Exercise description:
Tally the lines in the data below in which the word "best" occurs, then give only the total.

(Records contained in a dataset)
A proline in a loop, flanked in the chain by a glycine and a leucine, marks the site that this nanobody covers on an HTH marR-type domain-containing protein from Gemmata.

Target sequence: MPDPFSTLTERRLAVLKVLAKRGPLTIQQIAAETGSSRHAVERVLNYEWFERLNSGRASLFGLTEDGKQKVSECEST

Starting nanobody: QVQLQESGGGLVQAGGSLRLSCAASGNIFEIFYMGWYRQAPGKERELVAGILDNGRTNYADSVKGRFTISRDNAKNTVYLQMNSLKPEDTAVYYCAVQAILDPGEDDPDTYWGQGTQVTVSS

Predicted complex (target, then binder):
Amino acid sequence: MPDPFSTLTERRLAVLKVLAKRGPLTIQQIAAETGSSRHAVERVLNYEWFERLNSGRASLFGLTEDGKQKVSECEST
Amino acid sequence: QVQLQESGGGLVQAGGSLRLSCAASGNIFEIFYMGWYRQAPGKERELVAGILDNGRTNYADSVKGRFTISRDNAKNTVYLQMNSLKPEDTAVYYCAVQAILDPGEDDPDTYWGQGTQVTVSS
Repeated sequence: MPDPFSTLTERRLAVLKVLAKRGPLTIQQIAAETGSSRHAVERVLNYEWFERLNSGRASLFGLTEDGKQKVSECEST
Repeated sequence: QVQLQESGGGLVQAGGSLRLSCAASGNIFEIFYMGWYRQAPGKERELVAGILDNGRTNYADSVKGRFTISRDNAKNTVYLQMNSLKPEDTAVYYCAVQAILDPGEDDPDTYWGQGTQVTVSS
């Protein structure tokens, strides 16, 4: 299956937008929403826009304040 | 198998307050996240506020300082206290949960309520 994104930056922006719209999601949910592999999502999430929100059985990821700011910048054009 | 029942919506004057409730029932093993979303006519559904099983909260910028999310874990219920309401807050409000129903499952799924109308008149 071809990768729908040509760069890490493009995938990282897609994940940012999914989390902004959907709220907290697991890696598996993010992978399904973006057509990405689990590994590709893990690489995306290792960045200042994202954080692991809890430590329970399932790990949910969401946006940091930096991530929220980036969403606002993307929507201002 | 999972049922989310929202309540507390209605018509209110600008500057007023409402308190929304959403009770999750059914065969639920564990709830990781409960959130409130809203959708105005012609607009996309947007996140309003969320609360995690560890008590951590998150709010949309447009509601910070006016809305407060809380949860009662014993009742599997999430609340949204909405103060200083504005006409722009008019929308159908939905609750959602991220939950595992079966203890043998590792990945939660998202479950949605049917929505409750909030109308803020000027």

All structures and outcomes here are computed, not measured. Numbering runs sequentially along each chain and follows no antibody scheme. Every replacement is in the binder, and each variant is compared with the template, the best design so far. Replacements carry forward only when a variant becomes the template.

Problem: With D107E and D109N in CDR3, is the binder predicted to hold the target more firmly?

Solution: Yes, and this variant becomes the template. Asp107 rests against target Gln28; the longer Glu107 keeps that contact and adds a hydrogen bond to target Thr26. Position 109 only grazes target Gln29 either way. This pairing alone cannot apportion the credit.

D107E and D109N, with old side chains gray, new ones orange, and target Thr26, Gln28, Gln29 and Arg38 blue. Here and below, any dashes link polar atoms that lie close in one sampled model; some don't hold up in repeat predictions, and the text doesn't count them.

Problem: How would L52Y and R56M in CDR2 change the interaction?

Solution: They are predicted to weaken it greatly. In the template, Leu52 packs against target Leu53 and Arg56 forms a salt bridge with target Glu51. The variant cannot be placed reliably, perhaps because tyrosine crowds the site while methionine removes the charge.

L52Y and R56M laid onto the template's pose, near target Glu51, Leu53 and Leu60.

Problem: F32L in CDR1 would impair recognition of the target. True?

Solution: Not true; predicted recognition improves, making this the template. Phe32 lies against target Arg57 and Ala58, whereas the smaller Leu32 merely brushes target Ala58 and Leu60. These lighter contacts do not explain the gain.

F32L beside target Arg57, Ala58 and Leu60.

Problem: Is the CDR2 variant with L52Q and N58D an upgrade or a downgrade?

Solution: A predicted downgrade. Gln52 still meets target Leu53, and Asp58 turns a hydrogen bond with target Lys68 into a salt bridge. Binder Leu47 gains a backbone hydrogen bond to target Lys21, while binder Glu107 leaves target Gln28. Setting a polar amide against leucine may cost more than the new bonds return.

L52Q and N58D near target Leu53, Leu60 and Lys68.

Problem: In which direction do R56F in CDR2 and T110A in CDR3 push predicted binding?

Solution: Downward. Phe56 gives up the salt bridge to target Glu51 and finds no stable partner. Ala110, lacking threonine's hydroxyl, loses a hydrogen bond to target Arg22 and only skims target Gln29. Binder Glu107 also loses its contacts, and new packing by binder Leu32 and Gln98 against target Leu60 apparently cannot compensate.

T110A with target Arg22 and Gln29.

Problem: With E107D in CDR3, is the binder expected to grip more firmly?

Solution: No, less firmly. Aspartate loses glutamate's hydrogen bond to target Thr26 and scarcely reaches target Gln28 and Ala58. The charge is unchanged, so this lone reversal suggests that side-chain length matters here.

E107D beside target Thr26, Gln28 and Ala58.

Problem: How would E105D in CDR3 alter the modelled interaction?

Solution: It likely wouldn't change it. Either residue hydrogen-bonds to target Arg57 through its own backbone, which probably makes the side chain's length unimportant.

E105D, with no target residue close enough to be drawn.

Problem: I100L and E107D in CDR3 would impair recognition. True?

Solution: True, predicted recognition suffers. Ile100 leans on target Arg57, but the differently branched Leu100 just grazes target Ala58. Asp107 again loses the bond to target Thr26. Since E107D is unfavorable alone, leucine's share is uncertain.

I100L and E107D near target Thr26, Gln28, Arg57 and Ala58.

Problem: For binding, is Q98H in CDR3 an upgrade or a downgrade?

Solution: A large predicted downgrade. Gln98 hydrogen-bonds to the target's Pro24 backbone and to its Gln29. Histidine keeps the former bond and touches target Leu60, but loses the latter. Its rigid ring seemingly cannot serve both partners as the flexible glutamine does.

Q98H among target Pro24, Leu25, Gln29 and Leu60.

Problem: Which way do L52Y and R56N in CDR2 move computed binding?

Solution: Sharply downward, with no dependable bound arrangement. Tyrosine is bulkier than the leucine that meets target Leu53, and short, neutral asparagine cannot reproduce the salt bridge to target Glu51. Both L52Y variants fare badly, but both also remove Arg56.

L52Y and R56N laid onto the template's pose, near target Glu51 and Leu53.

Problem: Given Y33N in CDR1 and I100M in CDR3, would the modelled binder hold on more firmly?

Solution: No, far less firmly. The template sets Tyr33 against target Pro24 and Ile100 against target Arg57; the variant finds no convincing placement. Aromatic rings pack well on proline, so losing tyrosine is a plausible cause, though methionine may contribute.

---

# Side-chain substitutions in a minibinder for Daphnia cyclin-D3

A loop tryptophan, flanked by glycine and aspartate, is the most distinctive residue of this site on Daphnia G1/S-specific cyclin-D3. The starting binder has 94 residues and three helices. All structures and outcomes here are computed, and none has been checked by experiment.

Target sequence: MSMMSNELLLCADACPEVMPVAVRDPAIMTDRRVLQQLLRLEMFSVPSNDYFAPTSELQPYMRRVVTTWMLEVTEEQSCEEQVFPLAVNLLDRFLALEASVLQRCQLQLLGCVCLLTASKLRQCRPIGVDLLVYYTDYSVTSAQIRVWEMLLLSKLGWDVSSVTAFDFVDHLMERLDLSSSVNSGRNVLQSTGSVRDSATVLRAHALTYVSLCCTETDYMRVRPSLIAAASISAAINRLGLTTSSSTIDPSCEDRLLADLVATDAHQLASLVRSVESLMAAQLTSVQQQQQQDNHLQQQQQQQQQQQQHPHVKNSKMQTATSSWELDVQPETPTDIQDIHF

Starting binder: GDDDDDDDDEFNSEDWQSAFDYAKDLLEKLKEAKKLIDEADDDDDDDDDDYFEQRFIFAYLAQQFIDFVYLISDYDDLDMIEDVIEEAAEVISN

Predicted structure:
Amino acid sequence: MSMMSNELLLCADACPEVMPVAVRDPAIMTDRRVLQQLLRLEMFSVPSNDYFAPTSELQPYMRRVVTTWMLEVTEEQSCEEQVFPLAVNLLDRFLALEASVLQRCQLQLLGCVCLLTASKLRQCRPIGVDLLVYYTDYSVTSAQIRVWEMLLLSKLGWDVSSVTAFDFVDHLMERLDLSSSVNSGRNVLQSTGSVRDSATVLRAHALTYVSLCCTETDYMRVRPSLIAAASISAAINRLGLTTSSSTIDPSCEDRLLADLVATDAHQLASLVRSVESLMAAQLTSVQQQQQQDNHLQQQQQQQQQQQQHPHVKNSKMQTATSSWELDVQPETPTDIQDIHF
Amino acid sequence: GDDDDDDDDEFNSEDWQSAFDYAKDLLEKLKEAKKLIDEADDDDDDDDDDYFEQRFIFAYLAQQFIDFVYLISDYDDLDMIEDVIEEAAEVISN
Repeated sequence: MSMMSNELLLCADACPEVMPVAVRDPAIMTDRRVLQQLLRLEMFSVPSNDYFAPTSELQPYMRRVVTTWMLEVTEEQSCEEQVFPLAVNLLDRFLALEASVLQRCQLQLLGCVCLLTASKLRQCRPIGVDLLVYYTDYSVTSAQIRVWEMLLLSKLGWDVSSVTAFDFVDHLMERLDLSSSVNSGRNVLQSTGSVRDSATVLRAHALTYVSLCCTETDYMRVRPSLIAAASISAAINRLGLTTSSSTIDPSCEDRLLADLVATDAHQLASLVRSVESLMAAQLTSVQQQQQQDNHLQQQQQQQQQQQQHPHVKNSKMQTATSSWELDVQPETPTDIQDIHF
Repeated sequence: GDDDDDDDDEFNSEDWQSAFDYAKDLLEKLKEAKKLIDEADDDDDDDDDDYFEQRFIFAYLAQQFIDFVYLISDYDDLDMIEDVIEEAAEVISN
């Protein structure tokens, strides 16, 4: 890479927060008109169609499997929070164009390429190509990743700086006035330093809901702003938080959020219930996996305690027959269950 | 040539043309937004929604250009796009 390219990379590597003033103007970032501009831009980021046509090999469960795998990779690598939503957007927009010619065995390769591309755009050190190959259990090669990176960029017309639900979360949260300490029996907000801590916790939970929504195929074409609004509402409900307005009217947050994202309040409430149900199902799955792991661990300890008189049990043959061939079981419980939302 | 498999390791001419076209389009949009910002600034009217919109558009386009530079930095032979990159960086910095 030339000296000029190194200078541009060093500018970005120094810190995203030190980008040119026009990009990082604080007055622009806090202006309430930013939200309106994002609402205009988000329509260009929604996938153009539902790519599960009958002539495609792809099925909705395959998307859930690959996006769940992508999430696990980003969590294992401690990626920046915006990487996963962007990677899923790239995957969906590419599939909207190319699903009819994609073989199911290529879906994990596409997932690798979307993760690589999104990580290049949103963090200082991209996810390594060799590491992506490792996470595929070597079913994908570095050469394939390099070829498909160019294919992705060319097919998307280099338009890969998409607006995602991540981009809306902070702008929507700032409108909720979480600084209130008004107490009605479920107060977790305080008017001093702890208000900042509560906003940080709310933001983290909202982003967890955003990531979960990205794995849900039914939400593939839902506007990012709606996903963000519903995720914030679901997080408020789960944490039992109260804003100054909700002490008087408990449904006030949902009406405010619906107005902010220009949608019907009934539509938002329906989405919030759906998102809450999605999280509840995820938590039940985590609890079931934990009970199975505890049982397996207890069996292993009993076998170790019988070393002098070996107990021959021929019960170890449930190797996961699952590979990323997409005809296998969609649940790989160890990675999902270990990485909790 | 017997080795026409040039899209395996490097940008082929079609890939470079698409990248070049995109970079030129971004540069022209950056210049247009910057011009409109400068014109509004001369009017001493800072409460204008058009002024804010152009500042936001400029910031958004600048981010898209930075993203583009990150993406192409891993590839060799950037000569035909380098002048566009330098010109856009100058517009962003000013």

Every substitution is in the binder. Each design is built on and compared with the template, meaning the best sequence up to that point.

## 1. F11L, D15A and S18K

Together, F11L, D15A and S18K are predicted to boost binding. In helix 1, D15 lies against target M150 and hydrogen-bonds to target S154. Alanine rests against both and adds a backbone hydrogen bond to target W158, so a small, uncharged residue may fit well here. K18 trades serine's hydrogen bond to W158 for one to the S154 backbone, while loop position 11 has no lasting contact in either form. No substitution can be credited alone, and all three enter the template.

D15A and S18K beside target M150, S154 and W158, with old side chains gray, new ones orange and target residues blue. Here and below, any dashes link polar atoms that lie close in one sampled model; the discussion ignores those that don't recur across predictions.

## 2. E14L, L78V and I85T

==

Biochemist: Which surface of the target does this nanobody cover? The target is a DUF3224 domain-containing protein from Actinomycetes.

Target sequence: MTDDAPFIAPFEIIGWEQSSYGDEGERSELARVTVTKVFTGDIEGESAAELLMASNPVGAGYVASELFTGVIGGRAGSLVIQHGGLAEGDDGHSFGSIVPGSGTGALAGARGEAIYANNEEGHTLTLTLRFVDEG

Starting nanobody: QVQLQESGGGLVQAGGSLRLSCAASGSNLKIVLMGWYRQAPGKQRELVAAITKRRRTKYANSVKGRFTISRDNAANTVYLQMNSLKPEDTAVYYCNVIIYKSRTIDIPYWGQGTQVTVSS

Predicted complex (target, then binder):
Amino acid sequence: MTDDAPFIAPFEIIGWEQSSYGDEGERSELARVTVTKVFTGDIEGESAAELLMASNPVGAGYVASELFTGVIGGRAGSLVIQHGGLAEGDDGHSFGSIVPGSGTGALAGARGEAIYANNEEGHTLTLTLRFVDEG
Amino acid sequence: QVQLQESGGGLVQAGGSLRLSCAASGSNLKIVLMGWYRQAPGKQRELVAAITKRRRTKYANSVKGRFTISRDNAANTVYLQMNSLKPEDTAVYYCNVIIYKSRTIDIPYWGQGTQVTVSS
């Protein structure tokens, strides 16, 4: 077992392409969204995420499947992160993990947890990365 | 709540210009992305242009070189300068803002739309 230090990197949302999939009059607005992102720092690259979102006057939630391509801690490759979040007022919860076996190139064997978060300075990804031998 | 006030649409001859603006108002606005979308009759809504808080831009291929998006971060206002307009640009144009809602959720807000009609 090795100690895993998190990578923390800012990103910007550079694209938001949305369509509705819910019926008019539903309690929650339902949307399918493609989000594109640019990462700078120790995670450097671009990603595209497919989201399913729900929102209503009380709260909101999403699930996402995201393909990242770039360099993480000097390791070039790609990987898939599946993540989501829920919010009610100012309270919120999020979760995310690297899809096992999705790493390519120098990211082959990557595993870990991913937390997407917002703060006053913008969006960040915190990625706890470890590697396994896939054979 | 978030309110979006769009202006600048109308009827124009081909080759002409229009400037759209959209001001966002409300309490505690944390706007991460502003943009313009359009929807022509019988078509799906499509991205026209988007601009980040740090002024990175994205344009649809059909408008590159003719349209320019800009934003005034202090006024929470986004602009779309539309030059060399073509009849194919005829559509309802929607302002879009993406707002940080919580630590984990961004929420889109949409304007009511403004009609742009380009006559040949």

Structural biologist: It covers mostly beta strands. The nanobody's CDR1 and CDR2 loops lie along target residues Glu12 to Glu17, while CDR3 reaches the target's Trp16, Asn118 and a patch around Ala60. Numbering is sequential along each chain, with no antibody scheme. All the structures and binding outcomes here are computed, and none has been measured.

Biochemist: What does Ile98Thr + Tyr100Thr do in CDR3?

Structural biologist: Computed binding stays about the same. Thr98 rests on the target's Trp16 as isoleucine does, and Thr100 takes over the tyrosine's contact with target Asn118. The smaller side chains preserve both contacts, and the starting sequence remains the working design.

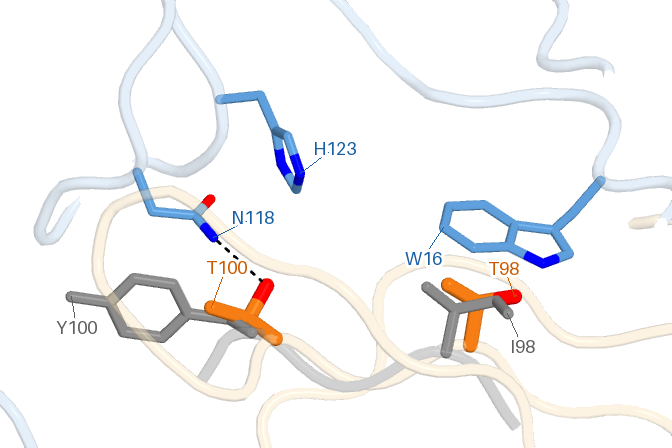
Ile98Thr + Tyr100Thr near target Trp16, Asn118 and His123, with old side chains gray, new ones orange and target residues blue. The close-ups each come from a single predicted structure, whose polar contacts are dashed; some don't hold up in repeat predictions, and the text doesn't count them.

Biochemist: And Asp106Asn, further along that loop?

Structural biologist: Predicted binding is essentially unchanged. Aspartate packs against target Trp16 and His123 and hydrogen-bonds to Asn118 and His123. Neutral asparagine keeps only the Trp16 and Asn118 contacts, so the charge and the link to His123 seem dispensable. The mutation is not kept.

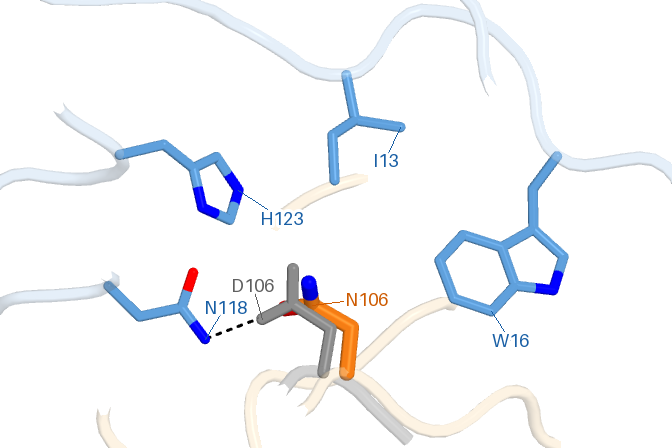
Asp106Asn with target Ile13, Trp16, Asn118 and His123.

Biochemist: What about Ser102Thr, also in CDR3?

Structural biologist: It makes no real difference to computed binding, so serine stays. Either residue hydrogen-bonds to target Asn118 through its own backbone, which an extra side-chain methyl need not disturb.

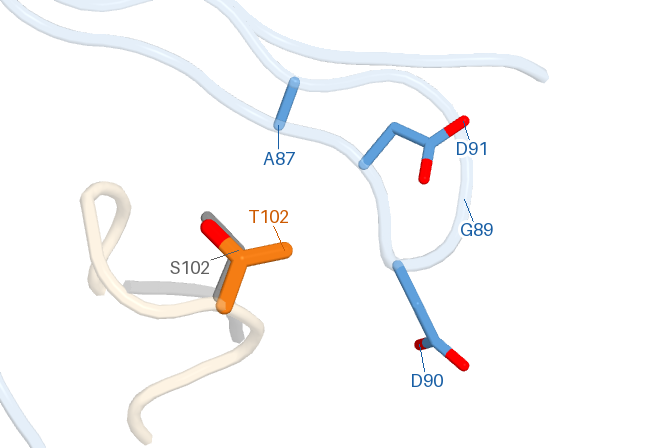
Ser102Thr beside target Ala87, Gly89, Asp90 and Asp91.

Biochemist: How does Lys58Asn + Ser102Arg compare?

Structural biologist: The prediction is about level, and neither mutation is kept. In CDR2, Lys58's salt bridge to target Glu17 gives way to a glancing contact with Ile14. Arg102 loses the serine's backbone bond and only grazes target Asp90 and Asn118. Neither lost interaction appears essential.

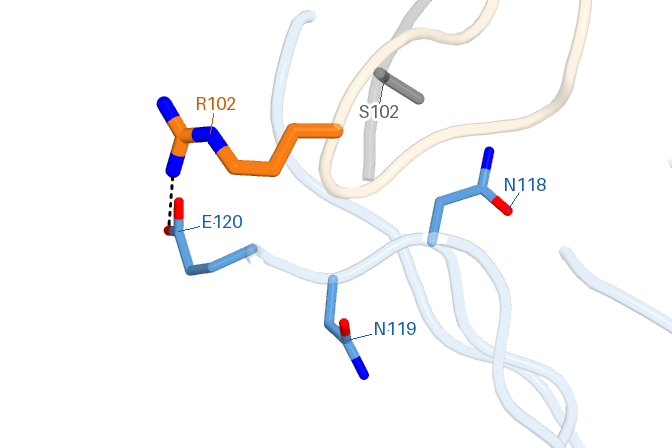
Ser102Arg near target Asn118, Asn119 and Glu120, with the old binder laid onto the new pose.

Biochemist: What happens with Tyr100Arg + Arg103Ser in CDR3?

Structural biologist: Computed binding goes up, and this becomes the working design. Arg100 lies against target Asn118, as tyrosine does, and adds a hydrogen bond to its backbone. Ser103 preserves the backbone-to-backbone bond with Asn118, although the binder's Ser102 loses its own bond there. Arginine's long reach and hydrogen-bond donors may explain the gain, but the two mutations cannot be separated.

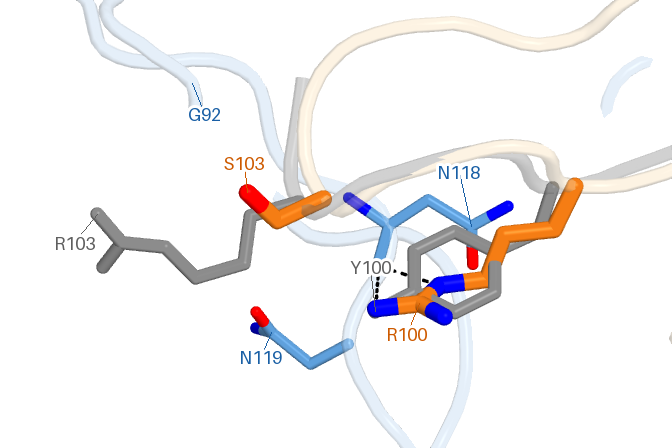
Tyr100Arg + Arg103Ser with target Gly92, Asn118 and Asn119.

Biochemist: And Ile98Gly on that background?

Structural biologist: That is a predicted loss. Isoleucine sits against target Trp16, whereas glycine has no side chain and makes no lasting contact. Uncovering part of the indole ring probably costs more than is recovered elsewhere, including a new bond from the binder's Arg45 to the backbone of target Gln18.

Solution to this problem:
2